- Entries shown
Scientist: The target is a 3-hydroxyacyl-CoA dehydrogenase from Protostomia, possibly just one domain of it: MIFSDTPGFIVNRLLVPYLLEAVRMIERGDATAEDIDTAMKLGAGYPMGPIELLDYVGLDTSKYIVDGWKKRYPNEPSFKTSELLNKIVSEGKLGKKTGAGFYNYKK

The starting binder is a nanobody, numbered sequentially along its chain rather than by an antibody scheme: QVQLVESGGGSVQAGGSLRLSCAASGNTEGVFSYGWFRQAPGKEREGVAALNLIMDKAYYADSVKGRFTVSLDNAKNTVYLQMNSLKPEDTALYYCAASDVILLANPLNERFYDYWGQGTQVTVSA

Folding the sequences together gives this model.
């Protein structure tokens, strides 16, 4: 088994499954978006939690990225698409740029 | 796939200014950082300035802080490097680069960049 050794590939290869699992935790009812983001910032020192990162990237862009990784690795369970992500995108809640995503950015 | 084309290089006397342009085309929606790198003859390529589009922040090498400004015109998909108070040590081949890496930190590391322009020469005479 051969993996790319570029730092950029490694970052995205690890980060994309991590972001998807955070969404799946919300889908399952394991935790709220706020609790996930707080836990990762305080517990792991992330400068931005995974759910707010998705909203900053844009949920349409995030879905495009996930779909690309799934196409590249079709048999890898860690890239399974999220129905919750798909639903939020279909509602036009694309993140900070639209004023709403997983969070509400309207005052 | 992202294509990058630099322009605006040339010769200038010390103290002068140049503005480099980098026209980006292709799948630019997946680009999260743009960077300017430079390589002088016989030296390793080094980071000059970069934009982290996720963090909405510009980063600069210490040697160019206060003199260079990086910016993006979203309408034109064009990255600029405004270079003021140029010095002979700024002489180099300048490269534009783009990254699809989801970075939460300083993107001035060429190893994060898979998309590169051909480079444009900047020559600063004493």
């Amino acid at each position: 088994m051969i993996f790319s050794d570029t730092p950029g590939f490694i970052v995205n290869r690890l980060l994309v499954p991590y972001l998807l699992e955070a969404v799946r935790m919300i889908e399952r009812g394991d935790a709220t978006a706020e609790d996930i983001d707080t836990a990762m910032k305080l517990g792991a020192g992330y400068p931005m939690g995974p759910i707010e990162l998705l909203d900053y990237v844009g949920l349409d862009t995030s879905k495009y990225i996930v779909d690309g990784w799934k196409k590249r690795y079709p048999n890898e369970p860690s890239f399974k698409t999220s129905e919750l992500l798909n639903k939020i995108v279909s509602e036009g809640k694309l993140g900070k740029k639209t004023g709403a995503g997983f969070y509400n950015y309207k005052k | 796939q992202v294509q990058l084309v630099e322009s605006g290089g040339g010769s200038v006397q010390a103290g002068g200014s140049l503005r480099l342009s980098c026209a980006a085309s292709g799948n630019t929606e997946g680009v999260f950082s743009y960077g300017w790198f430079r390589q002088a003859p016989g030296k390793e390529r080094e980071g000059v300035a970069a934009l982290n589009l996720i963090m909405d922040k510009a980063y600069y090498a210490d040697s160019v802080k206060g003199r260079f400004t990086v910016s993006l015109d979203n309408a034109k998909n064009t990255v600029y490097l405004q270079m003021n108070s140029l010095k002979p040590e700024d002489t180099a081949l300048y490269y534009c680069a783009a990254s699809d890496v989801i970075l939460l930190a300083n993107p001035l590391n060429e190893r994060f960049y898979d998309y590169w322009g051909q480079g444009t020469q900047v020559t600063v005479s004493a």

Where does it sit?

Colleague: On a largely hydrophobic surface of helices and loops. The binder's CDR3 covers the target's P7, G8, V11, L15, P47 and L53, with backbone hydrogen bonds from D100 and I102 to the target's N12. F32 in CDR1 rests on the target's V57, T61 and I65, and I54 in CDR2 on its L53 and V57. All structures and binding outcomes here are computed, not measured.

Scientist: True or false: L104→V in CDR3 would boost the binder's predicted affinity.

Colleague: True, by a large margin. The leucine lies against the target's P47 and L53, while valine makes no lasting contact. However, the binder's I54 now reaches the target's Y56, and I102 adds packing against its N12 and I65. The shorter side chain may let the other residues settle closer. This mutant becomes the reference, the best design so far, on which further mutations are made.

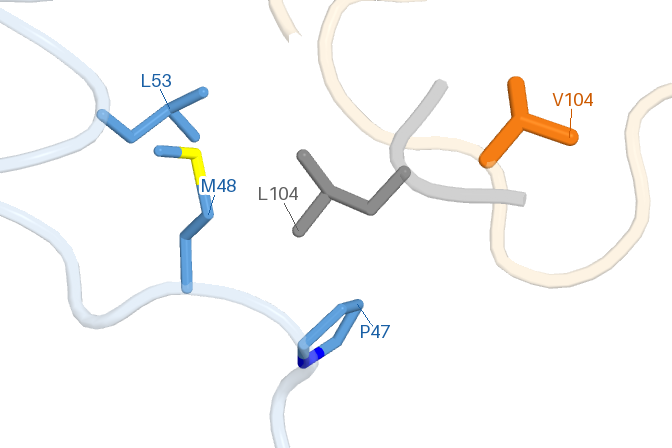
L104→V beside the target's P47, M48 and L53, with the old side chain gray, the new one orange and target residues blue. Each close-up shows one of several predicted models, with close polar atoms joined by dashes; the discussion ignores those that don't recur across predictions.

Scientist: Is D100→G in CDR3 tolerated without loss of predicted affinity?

- Exercise objective
Report every line in the data above in which the word "affinity" appears.

- Result
Scientist: True or false: L104→V in CDR3 would boost the binder's predicted affinity.
Scientist: Is D100→G in CDR3 tolerated without loss of predicted affinity?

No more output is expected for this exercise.